Family `Digital Familiar' will learn its owner's needs

"Our future will revolve around the use of information technology to support our lives - and crucially, we will demand that it…

"Our future will revolve around the use of information technology to support our lives - and crucially, we will demand that it is that technology which bends itself to interact with us in a way that we require."

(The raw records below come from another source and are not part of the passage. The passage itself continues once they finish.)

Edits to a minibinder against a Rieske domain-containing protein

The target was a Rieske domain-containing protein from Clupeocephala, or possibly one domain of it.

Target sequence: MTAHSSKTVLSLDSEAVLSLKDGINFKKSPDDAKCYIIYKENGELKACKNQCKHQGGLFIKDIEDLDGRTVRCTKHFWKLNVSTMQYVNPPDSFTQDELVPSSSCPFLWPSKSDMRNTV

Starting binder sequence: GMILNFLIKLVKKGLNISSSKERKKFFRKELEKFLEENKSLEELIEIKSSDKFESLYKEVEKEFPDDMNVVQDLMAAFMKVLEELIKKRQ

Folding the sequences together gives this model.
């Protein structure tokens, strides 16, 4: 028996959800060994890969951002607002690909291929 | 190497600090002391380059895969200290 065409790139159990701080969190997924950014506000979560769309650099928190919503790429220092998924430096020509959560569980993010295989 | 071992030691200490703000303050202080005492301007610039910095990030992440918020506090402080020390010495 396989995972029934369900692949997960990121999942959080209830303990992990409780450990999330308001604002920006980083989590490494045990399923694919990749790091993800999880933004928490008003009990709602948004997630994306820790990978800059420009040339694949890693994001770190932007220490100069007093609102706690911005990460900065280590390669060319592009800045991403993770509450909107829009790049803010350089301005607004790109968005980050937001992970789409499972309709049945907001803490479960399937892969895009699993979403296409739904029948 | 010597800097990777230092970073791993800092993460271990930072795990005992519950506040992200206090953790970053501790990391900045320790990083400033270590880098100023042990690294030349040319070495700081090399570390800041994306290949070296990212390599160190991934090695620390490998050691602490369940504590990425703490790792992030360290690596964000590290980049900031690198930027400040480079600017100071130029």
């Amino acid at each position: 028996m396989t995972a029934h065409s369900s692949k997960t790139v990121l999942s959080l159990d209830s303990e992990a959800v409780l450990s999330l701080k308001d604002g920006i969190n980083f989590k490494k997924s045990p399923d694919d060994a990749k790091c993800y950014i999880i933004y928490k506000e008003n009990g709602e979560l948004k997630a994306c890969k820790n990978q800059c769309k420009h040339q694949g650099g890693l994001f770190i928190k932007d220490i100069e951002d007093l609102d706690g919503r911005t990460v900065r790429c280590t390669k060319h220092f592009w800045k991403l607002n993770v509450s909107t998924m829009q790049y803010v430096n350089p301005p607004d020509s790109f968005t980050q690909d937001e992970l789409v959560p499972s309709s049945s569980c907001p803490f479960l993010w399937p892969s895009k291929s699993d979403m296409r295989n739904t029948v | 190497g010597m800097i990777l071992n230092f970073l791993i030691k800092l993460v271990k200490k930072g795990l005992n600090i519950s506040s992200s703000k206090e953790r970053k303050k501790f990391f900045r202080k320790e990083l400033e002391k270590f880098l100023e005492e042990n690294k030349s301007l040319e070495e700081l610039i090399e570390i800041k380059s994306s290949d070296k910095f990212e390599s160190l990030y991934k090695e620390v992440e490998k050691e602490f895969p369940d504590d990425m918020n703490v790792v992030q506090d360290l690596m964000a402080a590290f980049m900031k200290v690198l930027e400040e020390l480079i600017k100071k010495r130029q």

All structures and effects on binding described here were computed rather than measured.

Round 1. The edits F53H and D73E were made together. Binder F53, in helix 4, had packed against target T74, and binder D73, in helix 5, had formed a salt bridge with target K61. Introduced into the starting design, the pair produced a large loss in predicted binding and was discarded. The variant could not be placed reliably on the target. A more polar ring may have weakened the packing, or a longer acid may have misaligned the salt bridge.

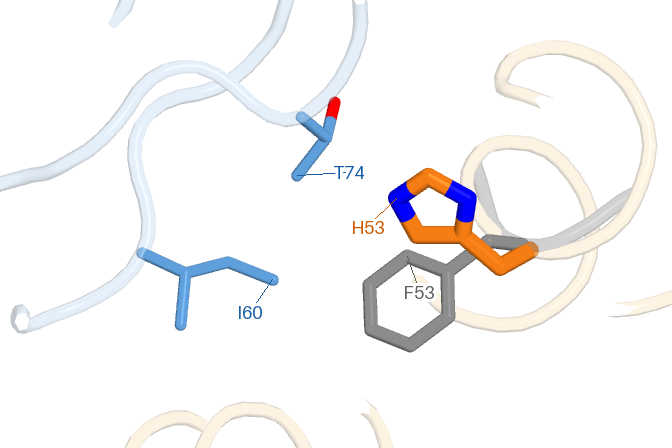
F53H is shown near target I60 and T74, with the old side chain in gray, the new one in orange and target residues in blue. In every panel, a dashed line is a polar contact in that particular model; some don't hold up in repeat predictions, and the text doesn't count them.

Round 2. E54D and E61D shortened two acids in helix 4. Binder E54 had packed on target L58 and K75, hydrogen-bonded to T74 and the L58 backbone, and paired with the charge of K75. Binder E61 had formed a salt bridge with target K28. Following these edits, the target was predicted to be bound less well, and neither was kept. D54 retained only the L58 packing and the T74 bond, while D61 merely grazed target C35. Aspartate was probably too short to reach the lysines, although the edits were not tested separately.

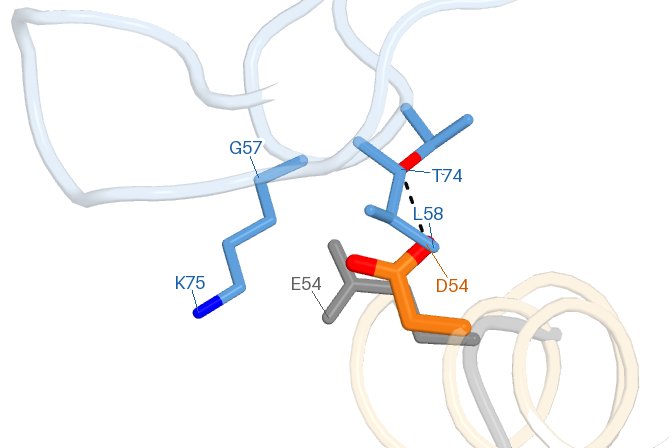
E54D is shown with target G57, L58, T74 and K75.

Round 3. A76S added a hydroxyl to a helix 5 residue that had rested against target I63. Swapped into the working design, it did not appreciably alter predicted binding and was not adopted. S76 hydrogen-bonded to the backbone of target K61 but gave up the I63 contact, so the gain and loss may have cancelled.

These are the reassuring closing words of a recent report which considers the practical applications of new technologies in Ireland and Britain in the next century. For a refreshing change it is not shackled by a thinly veiled allegiance to one software house or another. Instead it has been penned by one of the brightest technical minds in Ireland and Britain, Dr Neil Barrett. A Government adviser, and a senior computer scientist, Dr Barrett wrote Into the Third Millennium - Social, Cultural and Technological Trends in UK and Ireland Beyond the Year 2000 in his capacity as a fellow of the Bull Cara, information technology services group.

Over 43 pages Dr Barrett considers Ireland and Britain's positions demographically, economically and technologically, and uses this information to portray a picture of how we might practically use new technologies by 2010.

Dr Barrett avoids the temptation to go astral with "what the technology can do", and steers clear of difficult-to-imagine cliches like teleporting and budget weekends to lunar satellites. His vision is very much grounded in reality, because he remains loyal to the notion that new technologies will only develop around demand for their application.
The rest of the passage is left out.